Another important potential biomedical application would be to examine heterogeneity in systemic diseases related to common alleles. The power for detecting statistically significant allele or haplotype frequency differences, which will often be small, also increases with sample size, as shown in table 2. Because human populations show so little overall genetic differentiation, large samples will be needed to perform such studies. For example, the e4 allele at the Apo-E locus on chromosome 19 has been shown to have a large and significant effect on the chance of death from coronary arterial disease, the largest cause of death in the developed countries (Stengard and others 1995). When published data on the frequency of the e4 allele in various countries were coupled with published incidences of death from coronary arterial disease in males by country, the regression

of death rate on allele frequency was positive and highly significant, explaining some 57% of the variance (Stengard and others 1997). That suggests that this allele increases the rate of death from coronary arterial disease in all populations, a potentially important biomedical conclusion. However, the total range of e4 allele frequencies is narrow, 0.1-0.2 in most populations (Gerdes and others 1992). To detect significant population differentiation and clinical effects over such a small frequency range requires large samples in each population. Given the overall genetic similarity of most human populations, the situation at the Apo-E locus is not likely to be exceptional.
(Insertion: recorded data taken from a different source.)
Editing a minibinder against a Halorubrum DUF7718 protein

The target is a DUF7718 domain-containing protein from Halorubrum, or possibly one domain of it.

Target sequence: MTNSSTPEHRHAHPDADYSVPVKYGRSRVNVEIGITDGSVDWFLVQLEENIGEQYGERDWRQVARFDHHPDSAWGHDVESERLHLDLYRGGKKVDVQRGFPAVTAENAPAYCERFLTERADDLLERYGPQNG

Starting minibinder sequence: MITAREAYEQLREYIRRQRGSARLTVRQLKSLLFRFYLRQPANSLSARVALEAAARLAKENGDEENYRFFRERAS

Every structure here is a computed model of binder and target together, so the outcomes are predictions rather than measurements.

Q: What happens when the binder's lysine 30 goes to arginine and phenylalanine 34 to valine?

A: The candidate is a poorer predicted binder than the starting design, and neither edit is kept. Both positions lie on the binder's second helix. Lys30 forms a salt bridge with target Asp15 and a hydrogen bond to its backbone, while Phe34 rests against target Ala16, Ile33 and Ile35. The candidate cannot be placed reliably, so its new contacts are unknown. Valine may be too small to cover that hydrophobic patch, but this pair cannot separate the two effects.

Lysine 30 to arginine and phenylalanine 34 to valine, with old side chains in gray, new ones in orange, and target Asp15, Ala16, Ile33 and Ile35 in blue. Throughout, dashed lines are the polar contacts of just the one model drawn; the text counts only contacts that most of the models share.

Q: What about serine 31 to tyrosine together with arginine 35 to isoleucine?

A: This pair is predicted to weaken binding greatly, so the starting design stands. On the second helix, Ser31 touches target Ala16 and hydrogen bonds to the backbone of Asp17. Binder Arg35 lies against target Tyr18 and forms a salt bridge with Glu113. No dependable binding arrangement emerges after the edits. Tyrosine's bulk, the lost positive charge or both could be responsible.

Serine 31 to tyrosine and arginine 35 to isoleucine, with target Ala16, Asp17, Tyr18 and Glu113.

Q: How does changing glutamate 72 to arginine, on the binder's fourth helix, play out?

Both rare and common alleles that predispose to systemic disease illustrate that the larger the within-population sample, the more useful the sample collection will be and the broader the variety of researchers to whom it will be useful. Much of the expense of obtaining samples is related to the logistics of going to where a population lives, so doubling sample size from 250 to 500, or even more, would often involve only a modest increase in sampling expense and effort.

Recommendation 3.2: For any given population, samples of a few hundred to several hundred persons, or even more, should be obtained whenever possible. In larger populations when the investigator deems stratified sampling to be necessary, larger overall samples would be desirable.

Of the various sampling strategies discussed and summarized in table 1, population-based sampling strategy III, in which only basic group-identification data are gathered, is preferred over the other strategies since neither the data nor the specimens can be linked to specific individuals‥ Strategy I does not provide a rationale for global sampling, and strategy II has many of the same ethical complications as strategy III but with a substantial restriction in breadth of testable hypotheses. Strategies IV and V could greatly increase the cost, complicate sampling logistics, raise serious ethical and security concerns, and benefit only a few investigators (although the investigations that would be so benefited have the most-direct biomedical relevance). Strategy III offers the best balance of breadth of testable hypotheses, expense, and ethical complications.